For an appeal to the Wisconsin Supreme Court, however, a tie would be like kissing your sister after having paid her a lot of money.
So far in 2021, the Wisconsin Supreme court has reached a tie, due to a justice recusal, in three cases, most recently in Jama v. Gonzalez, 2019AP629 (October 20, 2021). The “decision” (or lack thereof) came after briefing and oral arguments. Although the attorneys knew that Justice Karofsky had recused herself (without giving a reason), they each spent a substantial amount of time researching and writing briefs, practicing and attending oral arguments and, no doubt, suffering the angst of waiting for a decision, only to be told in one sentence (fourteen words), that there would not be one. Presumably the same occurred in the other two cases this year – and undoubtedly more in previous years.
Judge Don R. Willett of the United States Court of Appeals, Fifth Circuit, has written an excellent article on ties by the US and state Supreme Courts: “Supreme Stalemates: Chalices, Jack-O’-Lanterns and other State High Court Tiebreakers” 169 U. Pa. L. Rev. 441 (2020-2021). In it, Judge Willett said: “Game seven of the World Series would never end in a dismal tie. But America’s other national pastime—suing people—can end that way. It’s the legal equivalent of the infamous cut-to-black ending of The Sopranos, when irate HBO subscribers thought their cable had been whacked; no bang or whimper, just… nothingness…[S]talemate, while infrequent, subverts the fundamental—and institutional—purpose of a supreme court: to be supreme and to speak supremely…All that time, money, and energy—by the litigants and by the Court itself—with nothing to show for it.” At 450
Judge Willett’s research revealed that Wisconsin is in the minority of states with no tie-breaking procedure. In most states, ties resulting from there being an equal number of justices are avoided by either appointing a substitute justice as soon as the court finds itself short-handed or waiting until a tie actually occurs before naming a fill-in justice.
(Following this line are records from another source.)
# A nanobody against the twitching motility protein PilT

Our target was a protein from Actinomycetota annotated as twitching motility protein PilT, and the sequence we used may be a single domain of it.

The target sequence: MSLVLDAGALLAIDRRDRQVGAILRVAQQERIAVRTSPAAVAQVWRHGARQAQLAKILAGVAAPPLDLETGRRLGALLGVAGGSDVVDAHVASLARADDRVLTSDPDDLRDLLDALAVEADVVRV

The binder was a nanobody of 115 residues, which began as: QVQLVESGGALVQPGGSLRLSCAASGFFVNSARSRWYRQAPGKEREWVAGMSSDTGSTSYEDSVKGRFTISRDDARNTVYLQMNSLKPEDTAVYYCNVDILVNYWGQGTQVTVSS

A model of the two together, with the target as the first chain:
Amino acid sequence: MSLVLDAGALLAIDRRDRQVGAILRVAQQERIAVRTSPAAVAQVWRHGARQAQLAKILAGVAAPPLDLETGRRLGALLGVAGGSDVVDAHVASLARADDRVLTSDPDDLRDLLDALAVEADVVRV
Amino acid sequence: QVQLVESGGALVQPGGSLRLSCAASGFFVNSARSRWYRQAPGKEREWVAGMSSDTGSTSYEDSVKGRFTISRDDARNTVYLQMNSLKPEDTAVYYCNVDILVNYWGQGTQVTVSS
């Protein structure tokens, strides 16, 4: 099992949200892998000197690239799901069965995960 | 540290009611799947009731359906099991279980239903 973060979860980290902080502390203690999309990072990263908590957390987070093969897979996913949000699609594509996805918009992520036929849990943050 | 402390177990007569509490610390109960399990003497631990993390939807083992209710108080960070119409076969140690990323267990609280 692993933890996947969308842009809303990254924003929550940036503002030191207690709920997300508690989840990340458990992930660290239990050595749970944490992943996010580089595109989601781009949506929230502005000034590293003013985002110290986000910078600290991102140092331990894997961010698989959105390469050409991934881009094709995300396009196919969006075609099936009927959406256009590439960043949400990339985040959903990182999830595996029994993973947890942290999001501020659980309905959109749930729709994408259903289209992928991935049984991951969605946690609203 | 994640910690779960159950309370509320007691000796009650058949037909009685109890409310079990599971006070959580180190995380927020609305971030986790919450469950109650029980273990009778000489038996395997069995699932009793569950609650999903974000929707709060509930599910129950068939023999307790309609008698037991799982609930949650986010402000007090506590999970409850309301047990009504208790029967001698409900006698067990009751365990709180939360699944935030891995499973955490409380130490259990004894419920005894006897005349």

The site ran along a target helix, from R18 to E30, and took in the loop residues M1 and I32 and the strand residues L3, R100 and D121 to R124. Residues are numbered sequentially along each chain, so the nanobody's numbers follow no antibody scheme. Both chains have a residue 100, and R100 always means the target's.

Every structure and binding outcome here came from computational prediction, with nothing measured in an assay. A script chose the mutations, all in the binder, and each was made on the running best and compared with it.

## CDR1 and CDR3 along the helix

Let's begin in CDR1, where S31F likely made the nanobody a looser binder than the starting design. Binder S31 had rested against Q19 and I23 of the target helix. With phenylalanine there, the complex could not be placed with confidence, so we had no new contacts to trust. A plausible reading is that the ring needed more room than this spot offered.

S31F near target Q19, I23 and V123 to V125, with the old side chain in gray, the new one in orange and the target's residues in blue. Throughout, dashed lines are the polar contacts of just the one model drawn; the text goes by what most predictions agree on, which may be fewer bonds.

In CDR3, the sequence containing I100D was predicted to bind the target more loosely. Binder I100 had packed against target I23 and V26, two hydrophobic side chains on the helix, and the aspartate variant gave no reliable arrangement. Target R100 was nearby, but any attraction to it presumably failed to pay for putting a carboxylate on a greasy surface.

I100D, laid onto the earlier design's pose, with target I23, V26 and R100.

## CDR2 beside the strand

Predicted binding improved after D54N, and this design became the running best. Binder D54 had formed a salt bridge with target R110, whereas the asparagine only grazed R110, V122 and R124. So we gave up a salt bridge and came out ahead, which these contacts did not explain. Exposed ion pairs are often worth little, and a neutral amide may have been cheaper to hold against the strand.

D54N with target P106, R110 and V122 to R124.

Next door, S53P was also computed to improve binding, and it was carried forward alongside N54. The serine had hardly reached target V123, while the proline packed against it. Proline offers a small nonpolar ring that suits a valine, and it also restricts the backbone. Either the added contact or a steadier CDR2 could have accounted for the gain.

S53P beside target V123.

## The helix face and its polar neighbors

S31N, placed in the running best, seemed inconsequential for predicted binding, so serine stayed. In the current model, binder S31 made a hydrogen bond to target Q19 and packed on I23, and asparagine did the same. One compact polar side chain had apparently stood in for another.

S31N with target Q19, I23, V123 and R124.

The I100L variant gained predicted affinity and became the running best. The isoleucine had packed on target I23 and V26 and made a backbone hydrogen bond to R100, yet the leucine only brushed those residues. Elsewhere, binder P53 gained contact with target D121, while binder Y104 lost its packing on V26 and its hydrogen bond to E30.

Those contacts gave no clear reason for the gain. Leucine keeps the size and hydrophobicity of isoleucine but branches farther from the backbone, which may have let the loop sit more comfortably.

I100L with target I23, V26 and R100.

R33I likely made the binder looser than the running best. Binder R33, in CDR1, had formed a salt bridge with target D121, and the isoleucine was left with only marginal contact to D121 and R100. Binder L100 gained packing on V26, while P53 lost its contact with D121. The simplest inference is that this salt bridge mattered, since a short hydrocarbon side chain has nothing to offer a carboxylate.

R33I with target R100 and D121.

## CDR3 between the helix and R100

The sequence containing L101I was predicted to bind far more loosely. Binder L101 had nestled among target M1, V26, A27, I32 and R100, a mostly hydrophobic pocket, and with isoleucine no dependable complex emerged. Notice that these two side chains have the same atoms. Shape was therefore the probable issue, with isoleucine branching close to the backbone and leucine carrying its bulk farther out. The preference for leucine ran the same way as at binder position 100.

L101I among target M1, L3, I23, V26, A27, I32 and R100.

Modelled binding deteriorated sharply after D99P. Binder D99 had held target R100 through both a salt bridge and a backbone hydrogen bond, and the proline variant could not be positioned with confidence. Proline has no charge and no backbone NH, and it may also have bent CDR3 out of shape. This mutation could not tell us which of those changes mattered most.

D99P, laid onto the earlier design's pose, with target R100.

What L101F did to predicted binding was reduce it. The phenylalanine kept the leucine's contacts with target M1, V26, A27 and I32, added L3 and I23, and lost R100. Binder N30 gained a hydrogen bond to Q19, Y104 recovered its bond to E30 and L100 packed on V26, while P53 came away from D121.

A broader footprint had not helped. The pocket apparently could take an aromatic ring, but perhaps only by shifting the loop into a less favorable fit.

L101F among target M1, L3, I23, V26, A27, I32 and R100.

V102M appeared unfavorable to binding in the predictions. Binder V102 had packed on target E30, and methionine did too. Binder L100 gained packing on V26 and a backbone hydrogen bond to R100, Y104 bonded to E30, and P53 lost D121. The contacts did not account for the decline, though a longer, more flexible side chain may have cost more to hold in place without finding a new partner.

He summarized that “Roughly three-fourths of anti-stalemate states appoint fill-in justices on the front end, aiming to avoid deadlock in the first place.”
In some of the tie-breaking states, the chief justice appoints a fill-in justice. In others, the governor picks a temporary, replacement jurist. A few states allow the court’s administrative personnel to handle the substitute-justice selection.
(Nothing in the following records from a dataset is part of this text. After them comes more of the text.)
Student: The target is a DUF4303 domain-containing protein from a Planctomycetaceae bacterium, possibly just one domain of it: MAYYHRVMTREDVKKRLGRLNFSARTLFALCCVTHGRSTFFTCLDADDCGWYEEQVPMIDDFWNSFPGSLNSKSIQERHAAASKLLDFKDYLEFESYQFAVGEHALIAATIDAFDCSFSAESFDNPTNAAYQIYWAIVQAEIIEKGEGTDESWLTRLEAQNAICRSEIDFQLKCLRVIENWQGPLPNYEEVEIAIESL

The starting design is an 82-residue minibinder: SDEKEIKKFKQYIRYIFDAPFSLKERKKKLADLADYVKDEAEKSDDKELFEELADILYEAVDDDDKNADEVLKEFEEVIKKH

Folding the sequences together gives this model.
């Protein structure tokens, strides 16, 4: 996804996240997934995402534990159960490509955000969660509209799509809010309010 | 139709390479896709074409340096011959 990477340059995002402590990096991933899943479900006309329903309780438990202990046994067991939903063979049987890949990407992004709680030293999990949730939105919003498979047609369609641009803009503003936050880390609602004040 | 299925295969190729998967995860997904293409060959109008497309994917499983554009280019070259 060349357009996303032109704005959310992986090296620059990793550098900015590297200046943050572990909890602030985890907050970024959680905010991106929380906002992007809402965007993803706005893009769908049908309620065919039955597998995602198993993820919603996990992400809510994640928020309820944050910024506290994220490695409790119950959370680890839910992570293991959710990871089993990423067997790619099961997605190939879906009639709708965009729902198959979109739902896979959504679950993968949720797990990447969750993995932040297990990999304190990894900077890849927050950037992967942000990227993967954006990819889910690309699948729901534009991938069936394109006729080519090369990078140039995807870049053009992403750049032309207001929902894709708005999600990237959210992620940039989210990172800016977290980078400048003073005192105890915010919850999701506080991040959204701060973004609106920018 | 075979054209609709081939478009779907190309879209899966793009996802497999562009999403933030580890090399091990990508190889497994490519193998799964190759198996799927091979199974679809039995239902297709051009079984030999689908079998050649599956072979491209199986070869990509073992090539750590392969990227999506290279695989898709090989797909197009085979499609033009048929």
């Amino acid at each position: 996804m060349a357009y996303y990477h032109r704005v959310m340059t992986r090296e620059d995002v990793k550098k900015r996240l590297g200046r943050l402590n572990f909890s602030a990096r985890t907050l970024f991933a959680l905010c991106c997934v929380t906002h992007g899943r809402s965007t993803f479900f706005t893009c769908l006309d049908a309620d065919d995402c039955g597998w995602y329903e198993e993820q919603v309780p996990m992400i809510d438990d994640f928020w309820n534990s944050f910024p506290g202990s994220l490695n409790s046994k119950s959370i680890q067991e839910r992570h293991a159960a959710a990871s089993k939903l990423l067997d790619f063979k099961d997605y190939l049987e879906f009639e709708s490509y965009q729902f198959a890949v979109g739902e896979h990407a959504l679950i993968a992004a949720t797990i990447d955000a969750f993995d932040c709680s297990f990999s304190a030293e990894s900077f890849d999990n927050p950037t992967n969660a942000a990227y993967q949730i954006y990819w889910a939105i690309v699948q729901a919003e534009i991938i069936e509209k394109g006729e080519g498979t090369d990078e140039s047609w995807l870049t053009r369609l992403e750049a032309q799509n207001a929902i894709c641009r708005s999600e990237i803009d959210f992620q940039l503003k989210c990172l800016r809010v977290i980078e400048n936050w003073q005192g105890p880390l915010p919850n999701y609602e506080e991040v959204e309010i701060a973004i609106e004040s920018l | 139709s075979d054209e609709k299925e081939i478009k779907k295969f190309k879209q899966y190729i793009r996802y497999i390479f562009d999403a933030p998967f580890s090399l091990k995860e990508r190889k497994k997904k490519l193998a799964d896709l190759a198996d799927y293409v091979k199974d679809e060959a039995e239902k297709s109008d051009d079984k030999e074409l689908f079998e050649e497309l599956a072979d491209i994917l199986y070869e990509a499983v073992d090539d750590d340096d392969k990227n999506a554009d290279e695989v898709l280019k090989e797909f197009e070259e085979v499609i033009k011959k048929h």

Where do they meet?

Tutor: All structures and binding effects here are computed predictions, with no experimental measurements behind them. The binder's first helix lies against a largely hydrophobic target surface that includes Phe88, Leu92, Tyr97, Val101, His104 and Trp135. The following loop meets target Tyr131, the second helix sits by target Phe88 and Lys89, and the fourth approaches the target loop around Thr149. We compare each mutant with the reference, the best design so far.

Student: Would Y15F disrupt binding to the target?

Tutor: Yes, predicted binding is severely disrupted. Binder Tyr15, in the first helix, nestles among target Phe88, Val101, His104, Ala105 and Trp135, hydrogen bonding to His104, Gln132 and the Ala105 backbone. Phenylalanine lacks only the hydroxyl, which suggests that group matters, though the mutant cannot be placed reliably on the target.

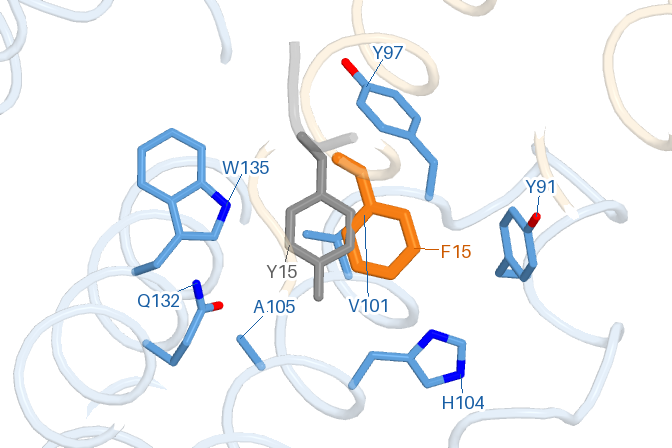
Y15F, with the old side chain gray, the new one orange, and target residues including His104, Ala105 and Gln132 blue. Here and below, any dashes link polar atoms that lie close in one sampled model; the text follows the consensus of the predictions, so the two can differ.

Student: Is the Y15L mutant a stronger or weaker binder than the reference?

Wisconsin does none of the above. Rather, it allows lawyers to invest a substantial amount of time – thereby costing their clients a substantial amount of money – for absolutely nothing.
Inefficiency is inherent in any human activity. In medicine, it’s called “collateral bleeding” and every surgeon will say that it is the goal to minimize it since it can’t be prevented. Our legal system should make efforts to be as efficient as possible. One theme of this column has been that courts should exist to serve the system of justice and the general public (See “Court and Technology”, WLJ, April, 2021). They are not doing so when lawyers put in a substantial amount of work (and their clients pay for it) and the Supreme Court flicks it off in fourteen words.